1. Use a request-scoped DynamoDB client and close paginators
Ensure the DynamoDB client is created per request or properly reused, and always drain async iterators returned by paginators.
// start services/dynamodb.js
const { DynamoDB } = require('@aws-sdk/client-dynamodb');
const { DynamoDBDocumentClient } = require('@aws-sdk/lib-dynamodb');
class DynamoDBService {
constructor() {
// Singleton client at module level is acceptable if configured safely
this.client = new DynamoDB({});
this.docClient = DynamoDBDocumentClient.from(this.client);
}
async scanWithConsumption(tableName) {
let lastEvaluatedKey;
const allItems = [];
do {
const input = { TableName: tableName, ExclusiveStartKey: lastEvaluatedKey };
// Consume each page fully to avoid retained internal buffers
const page = await this.docClient.send(new ScanCommand(input));
allItems.push(...(page.Items || []));
lastEvaluatedKey = page.LastEvaluatedKey;
} while (lastEvaluatedKey);
return allItems;
}
}
module.exports = new DynamoDBService();
2. Stream and close async iterators for queries and scans
When using paginators, consume results fully and avoid storing entire pages in long-lived variables. If you only need to process items, stream and release each page promptly.
// In a controller or job
const { DynamoDBDocumentClient, ScanCommand } = require('./dynamodb'); // service above
async function processItems() {
const service = container.use('DynamoDBService');
let lastKey;
do {
const command = new ScanCommand({ TableName: 'MyTable', ExclusiveStartKey: lastKey });
const paginator = service.docClient.send(command);
// Explicitly iterate to ensure buffers are released
for await (const item of paginator) {
await handleItem(item); // process item
}
// After loop, paginator resources are released when iteration completes
lastKey = undefined; // ensure we don't reuse stale keys
} while (false); // controlled by your pagination logic
}
3. Avoid accumulating large datasets in memory
Instead of collecting all items into an array, process items incrementally. If you must collect, enforce limits and release references when done.

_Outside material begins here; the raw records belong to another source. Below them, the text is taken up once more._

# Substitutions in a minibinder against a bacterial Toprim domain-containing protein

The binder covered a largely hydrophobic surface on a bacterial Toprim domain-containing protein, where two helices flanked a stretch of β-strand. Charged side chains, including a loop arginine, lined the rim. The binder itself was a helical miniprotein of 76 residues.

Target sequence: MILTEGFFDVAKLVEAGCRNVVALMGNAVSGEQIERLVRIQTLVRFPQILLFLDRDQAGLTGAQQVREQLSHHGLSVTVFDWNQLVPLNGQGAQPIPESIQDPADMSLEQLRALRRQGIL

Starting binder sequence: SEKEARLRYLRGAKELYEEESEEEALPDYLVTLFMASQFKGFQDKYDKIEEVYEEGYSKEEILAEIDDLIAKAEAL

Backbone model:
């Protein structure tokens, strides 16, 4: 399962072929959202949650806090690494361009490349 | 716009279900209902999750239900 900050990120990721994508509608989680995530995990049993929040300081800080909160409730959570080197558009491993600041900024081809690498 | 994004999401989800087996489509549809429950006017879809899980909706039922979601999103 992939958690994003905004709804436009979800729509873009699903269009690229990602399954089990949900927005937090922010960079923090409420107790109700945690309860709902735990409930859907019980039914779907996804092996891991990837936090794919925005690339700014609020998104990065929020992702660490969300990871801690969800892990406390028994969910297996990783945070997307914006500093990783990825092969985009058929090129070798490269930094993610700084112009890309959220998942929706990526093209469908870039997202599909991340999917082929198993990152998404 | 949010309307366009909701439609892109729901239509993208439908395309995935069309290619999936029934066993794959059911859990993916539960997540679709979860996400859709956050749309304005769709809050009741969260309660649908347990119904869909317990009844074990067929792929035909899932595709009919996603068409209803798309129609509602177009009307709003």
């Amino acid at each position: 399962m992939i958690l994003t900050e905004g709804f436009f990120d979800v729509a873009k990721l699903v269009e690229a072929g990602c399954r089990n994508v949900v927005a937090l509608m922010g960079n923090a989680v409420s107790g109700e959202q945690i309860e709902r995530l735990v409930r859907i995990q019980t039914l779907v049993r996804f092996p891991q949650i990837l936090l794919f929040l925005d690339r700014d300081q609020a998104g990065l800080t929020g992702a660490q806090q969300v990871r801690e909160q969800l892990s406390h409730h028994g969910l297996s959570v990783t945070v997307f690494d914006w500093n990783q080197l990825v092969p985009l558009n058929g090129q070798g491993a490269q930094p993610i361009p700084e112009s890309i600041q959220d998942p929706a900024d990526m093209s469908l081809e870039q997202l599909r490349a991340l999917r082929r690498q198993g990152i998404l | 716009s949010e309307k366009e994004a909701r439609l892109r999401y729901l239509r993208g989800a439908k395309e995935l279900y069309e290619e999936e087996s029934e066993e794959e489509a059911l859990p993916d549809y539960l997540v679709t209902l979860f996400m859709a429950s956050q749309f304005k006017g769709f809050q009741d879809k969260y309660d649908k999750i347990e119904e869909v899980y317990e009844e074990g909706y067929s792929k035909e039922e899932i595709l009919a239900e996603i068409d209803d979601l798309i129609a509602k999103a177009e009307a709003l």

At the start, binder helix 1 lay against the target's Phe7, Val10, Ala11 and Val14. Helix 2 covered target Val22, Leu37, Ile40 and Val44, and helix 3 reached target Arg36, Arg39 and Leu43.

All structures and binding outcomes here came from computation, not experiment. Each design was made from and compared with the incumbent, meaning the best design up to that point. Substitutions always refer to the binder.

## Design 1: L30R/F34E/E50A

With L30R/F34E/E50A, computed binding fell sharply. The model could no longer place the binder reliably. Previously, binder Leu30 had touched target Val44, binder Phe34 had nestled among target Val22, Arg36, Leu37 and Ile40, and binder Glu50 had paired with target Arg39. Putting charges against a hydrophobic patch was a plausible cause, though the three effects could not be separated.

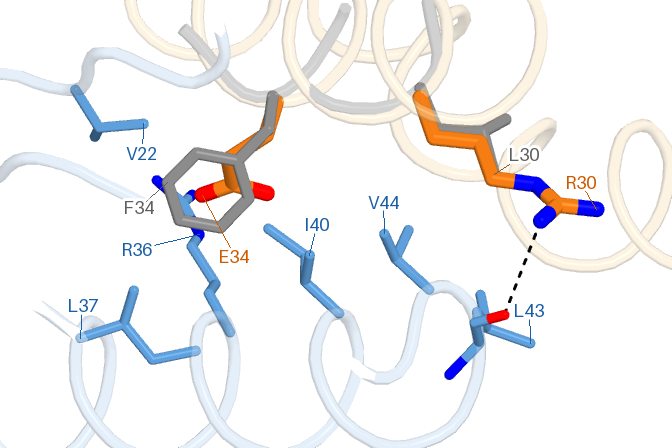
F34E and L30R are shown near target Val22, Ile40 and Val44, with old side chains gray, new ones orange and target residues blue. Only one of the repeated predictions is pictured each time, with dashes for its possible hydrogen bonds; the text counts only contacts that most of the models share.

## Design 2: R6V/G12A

async function fetchLimitedItems(tableName, limit = 100) {
const items = [];
const command = new ScanCommand({ TableName, Limit: limit });
const response = await container.use('DynamoDBService').docClient.send(command);
items.push(...(response.Items || []));
// Ensure no large retained references
const result = processItemsSafely(items);
items.length = 0; // release array content if no longer needed
return result;
}
4. Manage event listeners and provider lifecycle
If using Event emitters with DynamoDB operations, remove listeners when contexts end. In AdonisJS providers, clean up in the shutdown hook if needed.
// start providers/DynamoDBProvider.js
const Event = use('Event');
class DynamoDBProvider {
handleShutdown() {
Event.removeAllListeners('dynamodb:operation');
}
}
5. Use middleware to bound memory per request
In AdonisJS middleware, avoid storing large DynamoDB responses on the request object. If necessary, stream and transform incrementally.
// start/middleware/limitDynamoMemory.js
async function limitMemory({ request }, next) {
request.maxDynamoItems = 1000; // enforce sensible defaults
await next();
// No need to attach large payloads to request
}
By combining scoped clients, full paginator consumption, incremental processing, and careful listener management, you mitigate memory retention risks when AdonisJS interacts with DynamoDB. middleBrick’s scans can highlight unchecked scan operations or missing pagination constraints, supporting safer integration design.